--- RECORDS FOR PROCESSING ---

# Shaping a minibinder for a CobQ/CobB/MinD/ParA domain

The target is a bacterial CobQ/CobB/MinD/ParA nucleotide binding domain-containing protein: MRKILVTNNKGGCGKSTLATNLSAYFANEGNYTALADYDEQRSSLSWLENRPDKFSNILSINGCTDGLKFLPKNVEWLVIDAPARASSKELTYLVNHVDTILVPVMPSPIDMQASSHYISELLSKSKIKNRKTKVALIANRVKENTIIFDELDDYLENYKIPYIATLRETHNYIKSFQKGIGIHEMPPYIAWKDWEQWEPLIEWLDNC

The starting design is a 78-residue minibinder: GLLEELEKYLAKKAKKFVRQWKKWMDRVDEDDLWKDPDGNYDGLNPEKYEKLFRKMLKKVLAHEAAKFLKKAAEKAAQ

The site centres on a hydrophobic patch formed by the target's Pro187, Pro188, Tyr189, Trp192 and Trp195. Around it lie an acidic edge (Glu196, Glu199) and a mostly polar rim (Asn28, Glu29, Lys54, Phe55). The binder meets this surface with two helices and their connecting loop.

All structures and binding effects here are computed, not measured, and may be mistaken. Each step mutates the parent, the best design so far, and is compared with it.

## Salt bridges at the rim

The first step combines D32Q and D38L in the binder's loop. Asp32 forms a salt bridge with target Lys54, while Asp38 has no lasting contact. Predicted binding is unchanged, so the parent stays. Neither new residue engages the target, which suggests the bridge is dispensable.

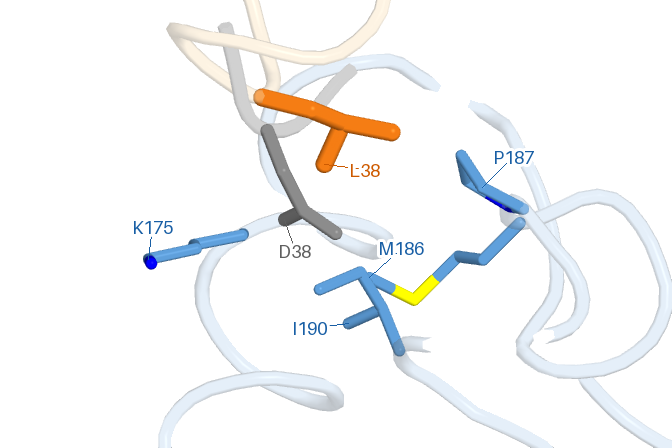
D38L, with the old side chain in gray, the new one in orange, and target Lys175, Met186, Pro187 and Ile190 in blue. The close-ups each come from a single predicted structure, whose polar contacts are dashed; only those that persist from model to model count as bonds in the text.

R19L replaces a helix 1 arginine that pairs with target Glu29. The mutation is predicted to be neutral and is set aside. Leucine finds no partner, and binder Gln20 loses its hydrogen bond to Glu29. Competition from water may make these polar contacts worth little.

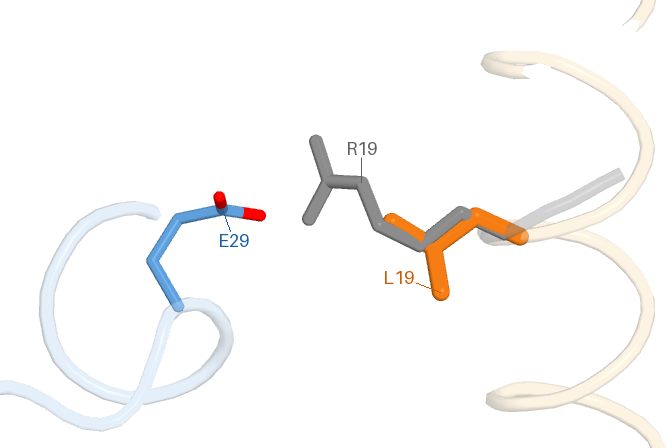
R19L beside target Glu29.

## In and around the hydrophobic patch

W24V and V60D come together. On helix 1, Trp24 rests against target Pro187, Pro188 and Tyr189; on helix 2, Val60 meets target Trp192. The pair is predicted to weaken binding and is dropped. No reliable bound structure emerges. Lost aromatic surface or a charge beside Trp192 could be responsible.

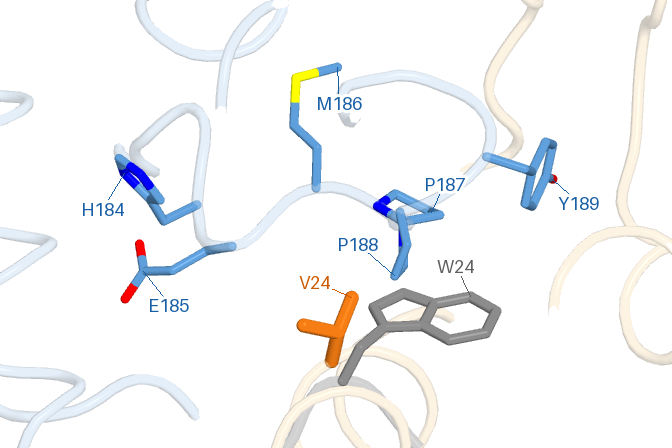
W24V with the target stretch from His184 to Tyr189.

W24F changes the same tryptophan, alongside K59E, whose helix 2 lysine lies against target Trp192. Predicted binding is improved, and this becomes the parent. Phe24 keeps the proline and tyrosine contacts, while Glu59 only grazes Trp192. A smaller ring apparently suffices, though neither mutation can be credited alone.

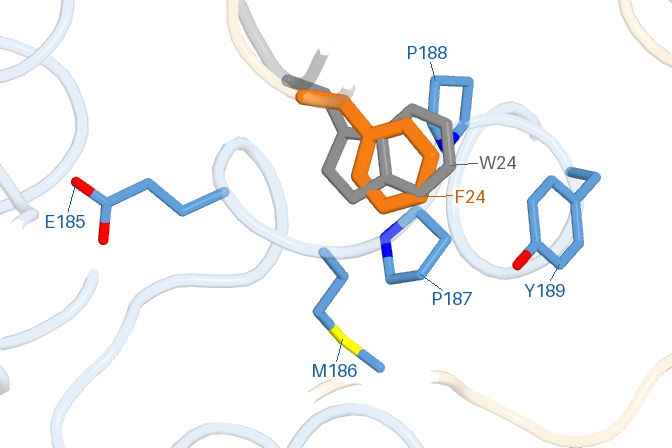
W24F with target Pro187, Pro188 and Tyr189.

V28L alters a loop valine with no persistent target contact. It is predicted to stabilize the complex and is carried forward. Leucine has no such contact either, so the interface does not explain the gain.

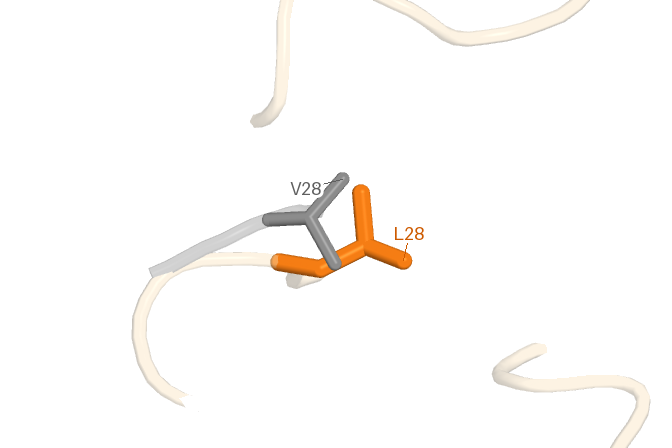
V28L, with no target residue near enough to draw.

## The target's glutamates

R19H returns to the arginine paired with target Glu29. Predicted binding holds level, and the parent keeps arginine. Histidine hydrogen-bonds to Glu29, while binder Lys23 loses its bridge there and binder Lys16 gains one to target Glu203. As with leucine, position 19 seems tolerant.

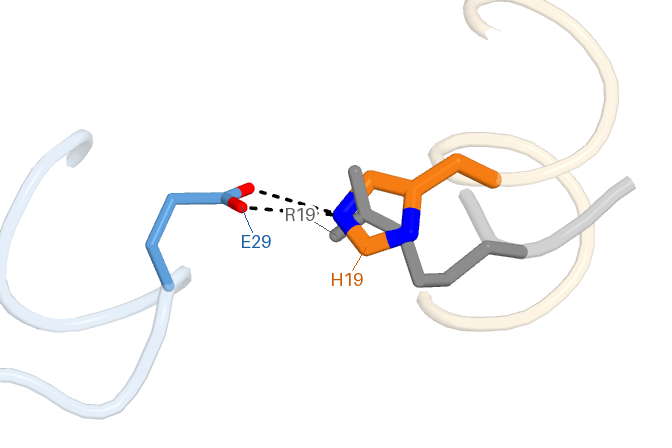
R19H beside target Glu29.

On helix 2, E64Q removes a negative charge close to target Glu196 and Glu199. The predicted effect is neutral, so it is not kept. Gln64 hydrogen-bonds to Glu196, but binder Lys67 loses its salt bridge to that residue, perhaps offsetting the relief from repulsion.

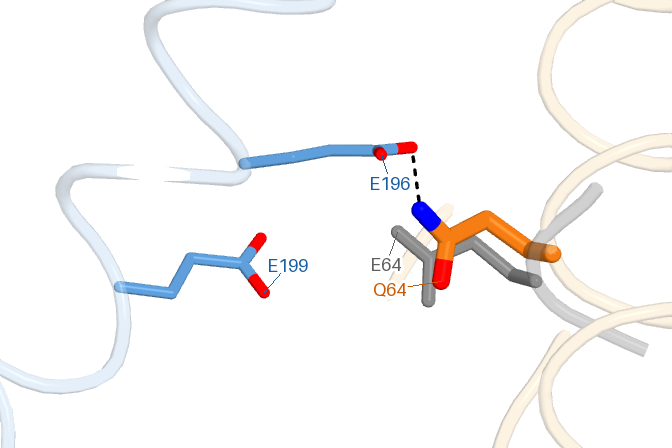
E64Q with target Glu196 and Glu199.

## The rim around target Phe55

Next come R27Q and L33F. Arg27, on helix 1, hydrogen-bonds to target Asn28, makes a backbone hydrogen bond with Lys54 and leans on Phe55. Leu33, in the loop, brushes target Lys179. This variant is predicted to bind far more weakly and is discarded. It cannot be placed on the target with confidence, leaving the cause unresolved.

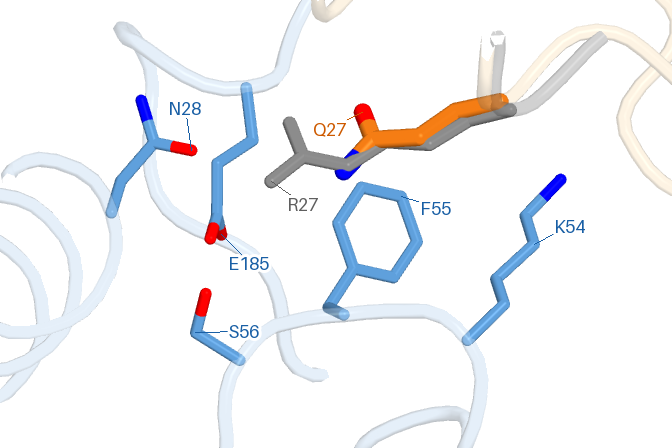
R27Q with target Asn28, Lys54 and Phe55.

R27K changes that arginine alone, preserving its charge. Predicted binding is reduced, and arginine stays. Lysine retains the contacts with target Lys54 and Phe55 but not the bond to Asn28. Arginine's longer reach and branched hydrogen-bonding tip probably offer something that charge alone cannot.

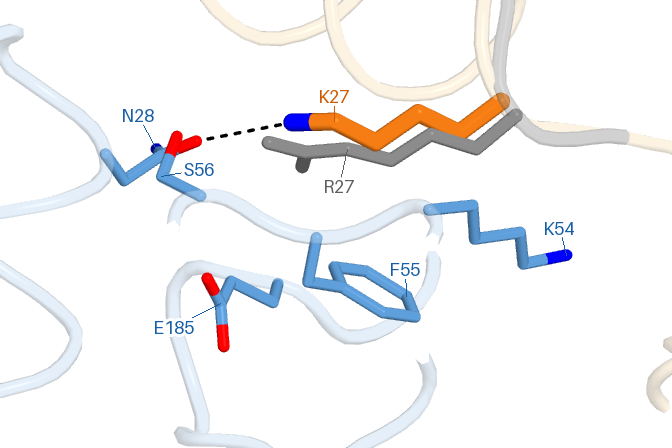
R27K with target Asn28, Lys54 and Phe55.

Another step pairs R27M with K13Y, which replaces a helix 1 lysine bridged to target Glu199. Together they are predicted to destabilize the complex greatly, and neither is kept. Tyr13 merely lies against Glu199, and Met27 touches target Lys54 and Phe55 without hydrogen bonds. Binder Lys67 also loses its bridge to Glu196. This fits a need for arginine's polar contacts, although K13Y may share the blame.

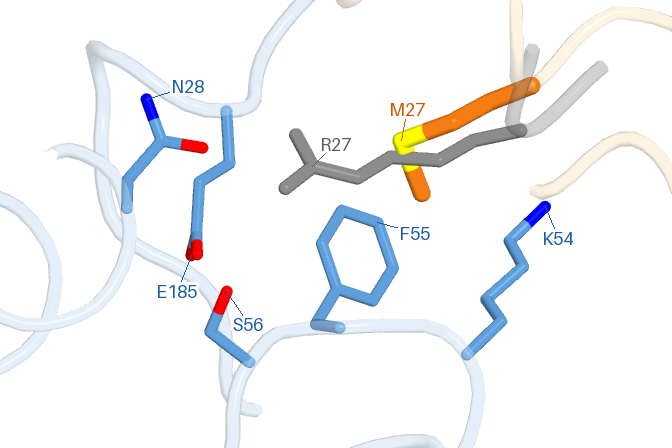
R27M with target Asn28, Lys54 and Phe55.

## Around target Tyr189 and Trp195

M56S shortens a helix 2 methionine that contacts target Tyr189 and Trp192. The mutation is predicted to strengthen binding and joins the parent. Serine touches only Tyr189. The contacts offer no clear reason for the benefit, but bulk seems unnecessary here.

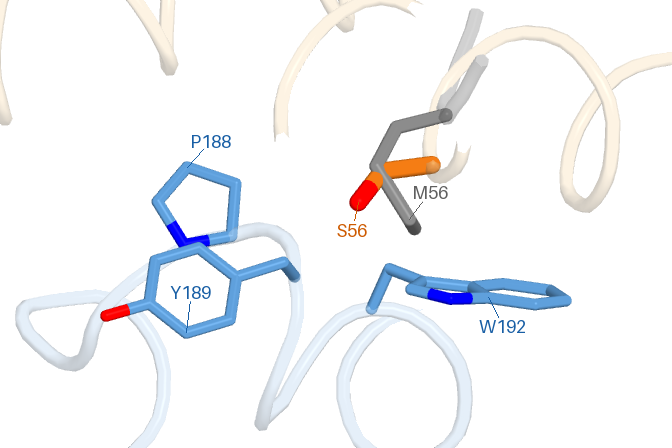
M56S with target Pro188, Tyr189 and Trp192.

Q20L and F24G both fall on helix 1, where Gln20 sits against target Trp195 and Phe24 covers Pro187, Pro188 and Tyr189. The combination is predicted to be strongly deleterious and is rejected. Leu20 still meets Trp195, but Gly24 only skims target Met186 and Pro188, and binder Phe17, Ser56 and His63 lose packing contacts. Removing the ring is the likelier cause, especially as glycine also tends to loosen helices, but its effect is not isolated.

---

From the entries above, return exactly the line containing "## Salt bridges at the rim", the line containing "The first step", and all lines between, and nothing else.

## Salt bridges at the rim

The first step combines D32Q and D38L in the binder's loop. Asp32 forms a salt bridge with target Lys54, while Asp38 has no lasting contact. Predicted binding is unchanged, so the parent stays. Neither new residue engages the target, which suggests the bridge is dispensable.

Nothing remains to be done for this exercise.